[[ Raw data open ]]

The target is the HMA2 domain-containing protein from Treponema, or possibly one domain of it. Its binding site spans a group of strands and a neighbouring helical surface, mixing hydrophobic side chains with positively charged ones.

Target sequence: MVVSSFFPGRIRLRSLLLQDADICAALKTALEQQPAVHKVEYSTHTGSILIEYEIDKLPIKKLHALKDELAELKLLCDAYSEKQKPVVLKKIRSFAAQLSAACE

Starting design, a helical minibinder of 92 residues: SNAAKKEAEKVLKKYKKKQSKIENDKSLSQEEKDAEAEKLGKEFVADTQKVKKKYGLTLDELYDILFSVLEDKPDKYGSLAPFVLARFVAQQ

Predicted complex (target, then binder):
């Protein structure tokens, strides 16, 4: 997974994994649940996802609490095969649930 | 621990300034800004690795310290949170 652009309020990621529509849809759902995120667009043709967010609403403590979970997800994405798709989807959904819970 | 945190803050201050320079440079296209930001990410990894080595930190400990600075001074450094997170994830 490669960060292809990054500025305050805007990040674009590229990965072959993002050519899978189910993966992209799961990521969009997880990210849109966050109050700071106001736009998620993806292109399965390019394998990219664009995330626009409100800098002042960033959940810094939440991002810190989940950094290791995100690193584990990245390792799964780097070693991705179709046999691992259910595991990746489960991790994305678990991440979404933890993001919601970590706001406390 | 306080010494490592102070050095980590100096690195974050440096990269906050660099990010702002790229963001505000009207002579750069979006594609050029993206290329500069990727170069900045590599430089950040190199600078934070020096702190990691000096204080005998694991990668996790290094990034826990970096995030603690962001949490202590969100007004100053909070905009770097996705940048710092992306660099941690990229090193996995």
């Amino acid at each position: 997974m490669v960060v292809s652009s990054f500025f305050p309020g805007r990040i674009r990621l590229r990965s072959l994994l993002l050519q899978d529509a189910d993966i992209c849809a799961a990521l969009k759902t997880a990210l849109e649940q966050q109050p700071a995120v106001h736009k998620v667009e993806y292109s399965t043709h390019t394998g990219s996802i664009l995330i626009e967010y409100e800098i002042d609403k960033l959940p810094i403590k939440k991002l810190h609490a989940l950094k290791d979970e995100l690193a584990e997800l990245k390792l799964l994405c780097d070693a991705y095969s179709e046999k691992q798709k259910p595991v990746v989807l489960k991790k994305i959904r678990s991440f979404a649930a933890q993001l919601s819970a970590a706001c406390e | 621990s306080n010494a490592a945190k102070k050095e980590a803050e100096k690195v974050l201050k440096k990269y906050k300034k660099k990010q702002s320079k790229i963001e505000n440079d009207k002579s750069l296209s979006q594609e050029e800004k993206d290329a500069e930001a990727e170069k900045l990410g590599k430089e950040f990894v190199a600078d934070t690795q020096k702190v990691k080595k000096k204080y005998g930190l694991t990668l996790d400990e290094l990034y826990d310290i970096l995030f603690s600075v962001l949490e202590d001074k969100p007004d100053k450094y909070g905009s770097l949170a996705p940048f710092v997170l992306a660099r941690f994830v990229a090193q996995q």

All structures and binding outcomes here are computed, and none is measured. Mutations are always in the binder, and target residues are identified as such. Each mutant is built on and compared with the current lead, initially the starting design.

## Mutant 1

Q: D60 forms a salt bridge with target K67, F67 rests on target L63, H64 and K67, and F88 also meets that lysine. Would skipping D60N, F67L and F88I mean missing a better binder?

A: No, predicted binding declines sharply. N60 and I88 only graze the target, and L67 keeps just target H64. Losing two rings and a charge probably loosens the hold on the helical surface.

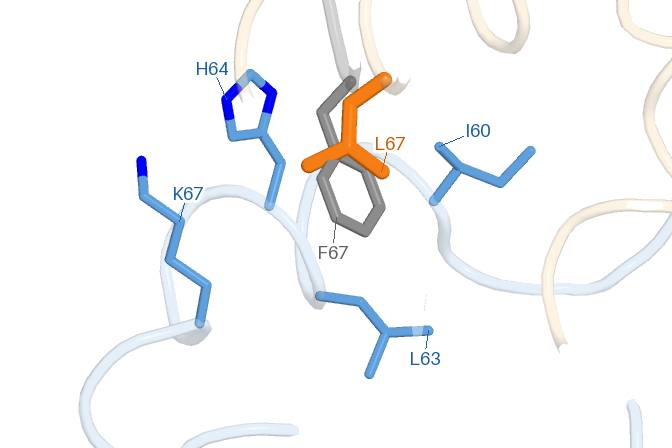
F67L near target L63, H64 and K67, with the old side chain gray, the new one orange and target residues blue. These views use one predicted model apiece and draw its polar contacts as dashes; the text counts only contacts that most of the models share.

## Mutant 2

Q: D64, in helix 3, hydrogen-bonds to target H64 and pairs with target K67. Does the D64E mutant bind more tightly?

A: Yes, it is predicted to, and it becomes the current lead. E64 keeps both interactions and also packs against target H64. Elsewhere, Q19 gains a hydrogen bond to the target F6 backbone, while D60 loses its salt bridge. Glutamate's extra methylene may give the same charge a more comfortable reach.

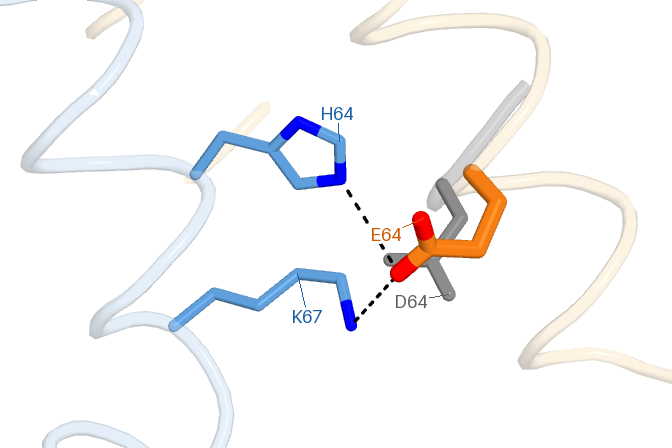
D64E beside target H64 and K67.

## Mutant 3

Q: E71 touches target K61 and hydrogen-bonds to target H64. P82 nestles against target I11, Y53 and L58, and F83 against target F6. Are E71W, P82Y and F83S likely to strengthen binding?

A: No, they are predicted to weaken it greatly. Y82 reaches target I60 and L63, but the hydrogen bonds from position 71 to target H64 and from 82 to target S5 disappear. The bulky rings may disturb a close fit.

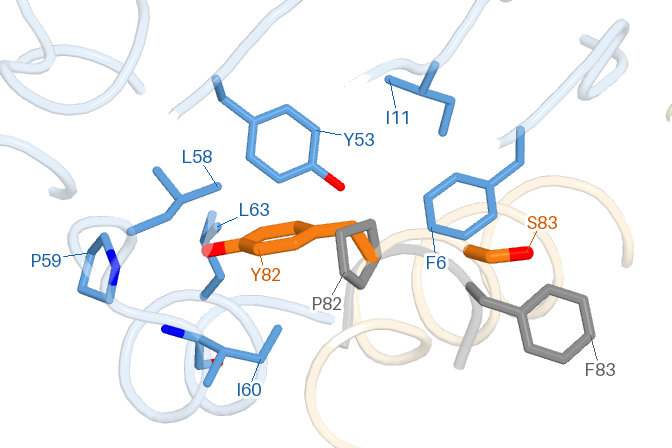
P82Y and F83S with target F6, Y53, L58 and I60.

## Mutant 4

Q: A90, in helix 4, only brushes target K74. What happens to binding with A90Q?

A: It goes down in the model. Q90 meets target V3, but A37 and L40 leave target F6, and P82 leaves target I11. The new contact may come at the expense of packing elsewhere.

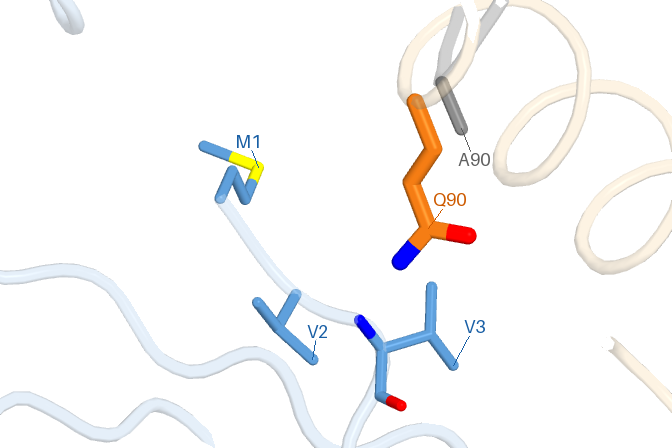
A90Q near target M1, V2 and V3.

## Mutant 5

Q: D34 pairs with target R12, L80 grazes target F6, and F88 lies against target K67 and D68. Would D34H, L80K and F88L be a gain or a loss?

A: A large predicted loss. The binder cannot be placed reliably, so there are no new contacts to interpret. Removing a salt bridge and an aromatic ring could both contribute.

[[ Raw data closed ]]

- What to produce
Every line above in the stretch from the one with "Q: A90, in helix" through the one with "## Mutant 5" is to be transcribed exactly, ends included. No picture is copied.

- Solution to this exercise
Q: A90, in helix 4, only brushes target K74. What happens to binding with A90Q?

A: It goes down in the model. Q90 meets target V3, but A37 and L40 leave target F6, and P82 leaves target I11. The new contact may come at the expense of packing elsewhere.

A90Q near target M1, V2 and V3.

## Mutant 5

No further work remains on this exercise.